Scientists got a strange feeling when they took a close look at a series of bright flashes in a galaxy just 12 million light-years away.

The flashes, known as a repeating fast radio burst, look similar to the flashes found in the Crab Nebula. The Crab Nebula is a famous remnant from an old stellar explosion that humans observed in 1054 AD. Researchers said that the colorful remnants looked a lot like the newly found FRBs.

Kenzie Nimmo, a PhD student in astronomy at the Netherlands Institute for Radio Astronomy and the University of Amsterdam, said that some of the signals they measured were short and powerful.

The weird signal comes from the Milky Way. What is causing it?

The explosion in what is now the Crab Nebula was recorded in 1054 by a Chinese astronomer who saw a new star above the southern horn of Taurus. Theguest shone brightly in the sky for 23 days and was 6 times more powerful than Venus. It was visible for almost two years after the explosion.

The remnant was the best place to see it with a telescope, and it was only seen by British astronomer John Bevis in 1731. After observing it for 27 years, Charles Messier added it to his catalog and named it M1.

The Crab Nebula was discovered in the 1960s when a signal from a pulsar, a kind of stellar corpse left by a supernova, was detected.

An artist's depiction of a magnetar in galaxy M81.

An artist's depiction of a magnetar in galaxy M81. (Image credit: Chalmers University of Technology/Daniëlle Futselaar, artsource.nl)

Astronomers aren't sure yet what's happening in M 81, despite the known cause of the Crab Nebula's bursts and their similarity to those seen in M 81. The first glimpse of these FRBs was in January of 2020.

A network of twelve radio dishes pinpointed the source of the signal to an old group of stars known as a globular cluster, which is an exception to the fact that FRBs have mostly been found in galaxies studded with young stars.

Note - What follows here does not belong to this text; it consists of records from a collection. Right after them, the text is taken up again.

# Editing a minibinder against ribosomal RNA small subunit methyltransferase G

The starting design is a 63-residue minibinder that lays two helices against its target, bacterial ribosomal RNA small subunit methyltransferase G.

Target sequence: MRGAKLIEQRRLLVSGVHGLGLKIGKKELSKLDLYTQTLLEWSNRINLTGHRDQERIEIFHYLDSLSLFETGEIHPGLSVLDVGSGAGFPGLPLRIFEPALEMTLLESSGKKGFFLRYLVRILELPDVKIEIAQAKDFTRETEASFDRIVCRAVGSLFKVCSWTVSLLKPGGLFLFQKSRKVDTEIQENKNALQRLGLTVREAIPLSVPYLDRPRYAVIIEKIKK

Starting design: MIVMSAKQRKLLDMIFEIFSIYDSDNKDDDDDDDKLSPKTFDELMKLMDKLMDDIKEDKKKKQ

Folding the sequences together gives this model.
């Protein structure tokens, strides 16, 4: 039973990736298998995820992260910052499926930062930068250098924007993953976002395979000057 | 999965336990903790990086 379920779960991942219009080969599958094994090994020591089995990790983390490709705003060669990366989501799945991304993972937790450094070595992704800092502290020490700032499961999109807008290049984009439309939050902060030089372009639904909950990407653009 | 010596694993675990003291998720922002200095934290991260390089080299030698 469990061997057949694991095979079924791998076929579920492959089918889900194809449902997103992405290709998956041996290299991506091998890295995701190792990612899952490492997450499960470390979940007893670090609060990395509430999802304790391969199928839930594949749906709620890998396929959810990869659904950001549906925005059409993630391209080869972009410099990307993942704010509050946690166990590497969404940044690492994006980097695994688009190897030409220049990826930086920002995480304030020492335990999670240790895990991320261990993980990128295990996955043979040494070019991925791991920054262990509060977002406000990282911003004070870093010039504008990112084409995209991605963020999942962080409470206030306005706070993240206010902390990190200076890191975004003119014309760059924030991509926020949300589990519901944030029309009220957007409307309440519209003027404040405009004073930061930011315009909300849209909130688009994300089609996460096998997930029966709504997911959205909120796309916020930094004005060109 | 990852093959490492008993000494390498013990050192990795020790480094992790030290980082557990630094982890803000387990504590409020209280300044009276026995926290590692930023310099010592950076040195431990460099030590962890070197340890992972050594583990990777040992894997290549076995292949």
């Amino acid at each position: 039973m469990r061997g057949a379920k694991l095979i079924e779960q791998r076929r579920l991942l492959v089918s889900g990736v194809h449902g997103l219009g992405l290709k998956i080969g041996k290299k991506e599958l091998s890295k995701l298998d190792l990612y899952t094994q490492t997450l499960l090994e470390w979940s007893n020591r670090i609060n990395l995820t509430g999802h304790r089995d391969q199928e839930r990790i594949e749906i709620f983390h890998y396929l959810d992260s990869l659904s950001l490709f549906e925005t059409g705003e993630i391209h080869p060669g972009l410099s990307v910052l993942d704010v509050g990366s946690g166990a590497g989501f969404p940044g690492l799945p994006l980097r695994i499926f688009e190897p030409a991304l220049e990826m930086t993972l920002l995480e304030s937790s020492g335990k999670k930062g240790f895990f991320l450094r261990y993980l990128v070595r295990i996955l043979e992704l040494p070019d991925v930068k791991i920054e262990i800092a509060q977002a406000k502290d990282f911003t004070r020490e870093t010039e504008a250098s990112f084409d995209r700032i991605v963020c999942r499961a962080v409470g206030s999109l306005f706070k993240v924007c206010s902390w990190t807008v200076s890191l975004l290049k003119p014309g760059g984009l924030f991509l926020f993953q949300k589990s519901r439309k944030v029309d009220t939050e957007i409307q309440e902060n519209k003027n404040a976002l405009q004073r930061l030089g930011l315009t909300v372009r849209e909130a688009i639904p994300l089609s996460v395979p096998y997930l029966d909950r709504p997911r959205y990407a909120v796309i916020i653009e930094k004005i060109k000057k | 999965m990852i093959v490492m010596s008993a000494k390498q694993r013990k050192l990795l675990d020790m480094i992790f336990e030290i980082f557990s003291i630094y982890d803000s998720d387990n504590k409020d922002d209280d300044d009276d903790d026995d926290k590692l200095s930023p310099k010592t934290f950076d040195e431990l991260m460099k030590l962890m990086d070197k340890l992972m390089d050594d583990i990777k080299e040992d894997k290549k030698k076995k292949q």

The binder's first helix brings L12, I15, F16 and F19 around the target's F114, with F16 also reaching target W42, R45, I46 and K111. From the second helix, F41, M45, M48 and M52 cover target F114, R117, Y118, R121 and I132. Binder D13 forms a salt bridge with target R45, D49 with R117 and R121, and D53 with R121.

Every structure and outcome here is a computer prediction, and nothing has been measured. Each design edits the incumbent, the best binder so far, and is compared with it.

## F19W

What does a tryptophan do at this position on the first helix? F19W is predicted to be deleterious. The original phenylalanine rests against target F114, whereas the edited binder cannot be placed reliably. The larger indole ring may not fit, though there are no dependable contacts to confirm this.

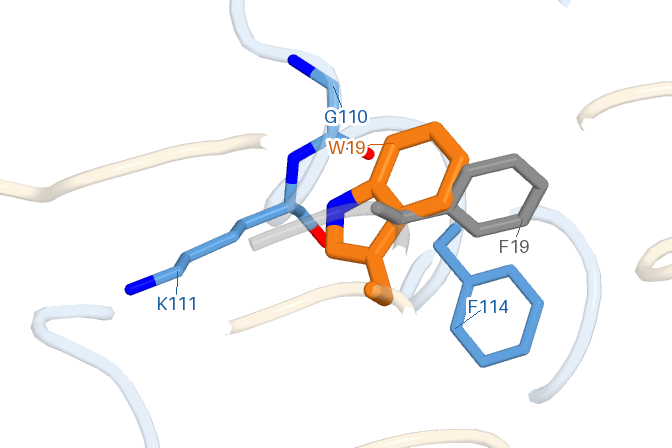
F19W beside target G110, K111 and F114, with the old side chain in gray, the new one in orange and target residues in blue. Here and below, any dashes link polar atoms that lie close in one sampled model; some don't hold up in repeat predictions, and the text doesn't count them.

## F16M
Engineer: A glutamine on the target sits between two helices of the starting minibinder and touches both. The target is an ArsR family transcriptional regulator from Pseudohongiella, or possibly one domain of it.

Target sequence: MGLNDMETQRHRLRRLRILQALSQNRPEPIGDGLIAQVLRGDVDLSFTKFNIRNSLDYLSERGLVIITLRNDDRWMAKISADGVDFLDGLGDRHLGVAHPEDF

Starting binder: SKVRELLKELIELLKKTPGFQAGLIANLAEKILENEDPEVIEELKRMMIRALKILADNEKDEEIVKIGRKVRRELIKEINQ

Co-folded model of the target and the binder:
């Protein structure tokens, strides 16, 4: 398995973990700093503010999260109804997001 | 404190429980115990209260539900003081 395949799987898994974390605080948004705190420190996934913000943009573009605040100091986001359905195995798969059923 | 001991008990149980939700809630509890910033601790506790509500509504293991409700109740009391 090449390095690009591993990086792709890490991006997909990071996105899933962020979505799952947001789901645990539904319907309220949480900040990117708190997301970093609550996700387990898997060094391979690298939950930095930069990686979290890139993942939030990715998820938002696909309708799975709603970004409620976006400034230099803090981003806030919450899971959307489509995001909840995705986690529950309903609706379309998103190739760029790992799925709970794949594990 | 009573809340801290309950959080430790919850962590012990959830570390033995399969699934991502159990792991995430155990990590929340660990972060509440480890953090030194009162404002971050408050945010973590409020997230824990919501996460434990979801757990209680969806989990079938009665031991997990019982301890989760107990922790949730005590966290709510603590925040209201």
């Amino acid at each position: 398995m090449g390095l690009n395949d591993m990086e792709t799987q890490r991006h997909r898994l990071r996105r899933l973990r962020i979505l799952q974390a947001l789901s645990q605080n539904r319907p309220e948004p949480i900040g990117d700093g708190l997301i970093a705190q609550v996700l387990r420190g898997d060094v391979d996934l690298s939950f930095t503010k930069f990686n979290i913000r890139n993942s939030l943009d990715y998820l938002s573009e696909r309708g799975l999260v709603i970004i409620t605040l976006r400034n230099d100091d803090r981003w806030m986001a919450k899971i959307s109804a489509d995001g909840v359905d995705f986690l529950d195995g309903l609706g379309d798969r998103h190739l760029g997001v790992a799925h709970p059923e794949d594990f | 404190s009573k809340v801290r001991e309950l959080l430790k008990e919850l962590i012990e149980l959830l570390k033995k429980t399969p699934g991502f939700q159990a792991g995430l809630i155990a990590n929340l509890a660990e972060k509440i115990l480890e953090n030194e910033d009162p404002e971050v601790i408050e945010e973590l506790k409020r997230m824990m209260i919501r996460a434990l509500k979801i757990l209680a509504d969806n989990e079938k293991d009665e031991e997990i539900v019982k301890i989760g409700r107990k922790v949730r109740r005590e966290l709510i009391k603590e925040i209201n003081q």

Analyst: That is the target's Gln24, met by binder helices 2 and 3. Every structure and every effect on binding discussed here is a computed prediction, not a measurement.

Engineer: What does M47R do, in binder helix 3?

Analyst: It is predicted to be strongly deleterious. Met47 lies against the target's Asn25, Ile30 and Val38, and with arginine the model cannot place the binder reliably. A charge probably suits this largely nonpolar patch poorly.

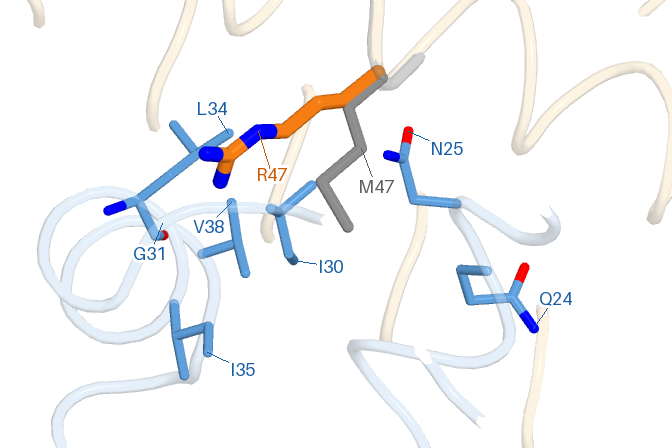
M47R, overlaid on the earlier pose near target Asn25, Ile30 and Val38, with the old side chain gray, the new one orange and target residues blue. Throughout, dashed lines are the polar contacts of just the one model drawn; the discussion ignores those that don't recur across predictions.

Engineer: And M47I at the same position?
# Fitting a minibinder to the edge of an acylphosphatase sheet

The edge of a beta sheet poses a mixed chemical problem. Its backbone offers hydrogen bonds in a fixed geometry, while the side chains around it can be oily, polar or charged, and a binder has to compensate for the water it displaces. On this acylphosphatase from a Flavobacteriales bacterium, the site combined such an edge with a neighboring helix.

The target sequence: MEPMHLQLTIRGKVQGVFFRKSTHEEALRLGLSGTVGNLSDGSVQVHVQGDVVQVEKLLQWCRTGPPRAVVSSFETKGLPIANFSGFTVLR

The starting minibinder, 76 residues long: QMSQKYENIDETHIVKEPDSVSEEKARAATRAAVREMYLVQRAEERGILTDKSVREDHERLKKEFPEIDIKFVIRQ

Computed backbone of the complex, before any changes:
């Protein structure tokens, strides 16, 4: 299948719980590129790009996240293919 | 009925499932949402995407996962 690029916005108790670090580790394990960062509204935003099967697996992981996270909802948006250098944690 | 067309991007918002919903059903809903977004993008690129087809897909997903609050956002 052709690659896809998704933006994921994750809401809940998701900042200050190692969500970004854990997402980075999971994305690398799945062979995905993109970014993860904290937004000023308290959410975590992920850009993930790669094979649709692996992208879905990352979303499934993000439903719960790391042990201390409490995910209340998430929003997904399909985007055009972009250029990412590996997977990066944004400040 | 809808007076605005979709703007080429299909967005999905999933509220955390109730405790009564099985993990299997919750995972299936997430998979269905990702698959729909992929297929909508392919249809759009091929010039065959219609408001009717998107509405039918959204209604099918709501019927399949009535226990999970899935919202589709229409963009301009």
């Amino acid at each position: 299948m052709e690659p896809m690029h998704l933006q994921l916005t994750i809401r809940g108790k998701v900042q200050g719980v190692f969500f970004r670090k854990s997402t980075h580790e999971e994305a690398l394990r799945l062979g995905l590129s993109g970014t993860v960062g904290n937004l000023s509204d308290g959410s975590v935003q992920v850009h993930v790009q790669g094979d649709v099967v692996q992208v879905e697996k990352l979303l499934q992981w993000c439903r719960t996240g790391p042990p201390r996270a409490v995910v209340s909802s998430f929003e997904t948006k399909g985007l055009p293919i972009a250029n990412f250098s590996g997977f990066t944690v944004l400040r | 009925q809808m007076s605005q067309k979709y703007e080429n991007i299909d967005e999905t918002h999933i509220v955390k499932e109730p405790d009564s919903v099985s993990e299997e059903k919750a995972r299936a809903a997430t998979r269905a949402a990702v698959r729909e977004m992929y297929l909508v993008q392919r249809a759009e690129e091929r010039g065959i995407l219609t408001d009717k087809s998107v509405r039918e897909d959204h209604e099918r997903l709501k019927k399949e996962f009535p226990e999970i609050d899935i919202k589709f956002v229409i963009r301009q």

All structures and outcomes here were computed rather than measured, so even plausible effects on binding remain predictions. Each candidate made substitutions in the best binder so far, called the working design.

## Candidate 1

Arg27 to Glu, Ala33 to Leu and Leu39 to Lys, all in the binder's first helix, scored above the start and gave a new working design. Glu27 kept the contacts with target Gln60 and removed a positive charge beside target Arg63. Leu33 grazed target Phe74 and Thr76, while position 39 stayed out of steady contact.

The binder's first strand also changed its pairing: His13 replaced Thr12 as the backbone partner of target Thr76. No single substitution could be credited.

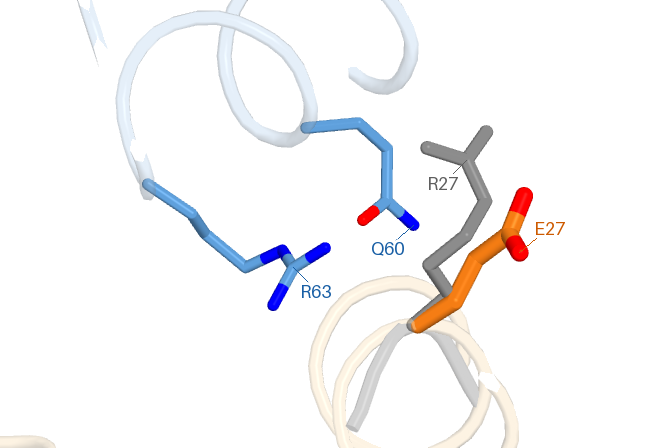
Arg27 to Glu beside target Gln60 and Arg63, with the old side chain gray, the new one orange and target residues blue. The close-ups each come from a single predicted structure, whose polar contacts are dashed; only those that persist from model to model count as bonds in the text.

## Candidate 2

The strongest magnets in the universe and a type of supernova remnant are what cause the bright flashes. This explanation makes sense where young stars are common, but it is difficult when it comes to M 81.

The University of Amsterdam and ASTRON expect magnetars to be shiny and new and not surrounded by old stars. There has to be a different way.

One possibility is that a white dwarf pulled gas off an unlucky star. The white dwarf may have collapsed into a magnetar due to the extra mass.

The spiral galaxy M81 is located about 12 million light-years away from Earth.

The spiral galaxy M81 is located about 12 million light-years away from Earth. (Image credit: X-ray: NASA/CXC/SAO; Optical: Detlef Hartmann; Infrared: NASA/JPL-Caltech)

The scientists don't know what caused the signal or why it is so similar to the Crab Nebula, but they think it is something unusual.

The research was published in two papers, one led by Nimmo, and the other by Kirsten, who is with the Netherlands Institute for Radio Astronomy.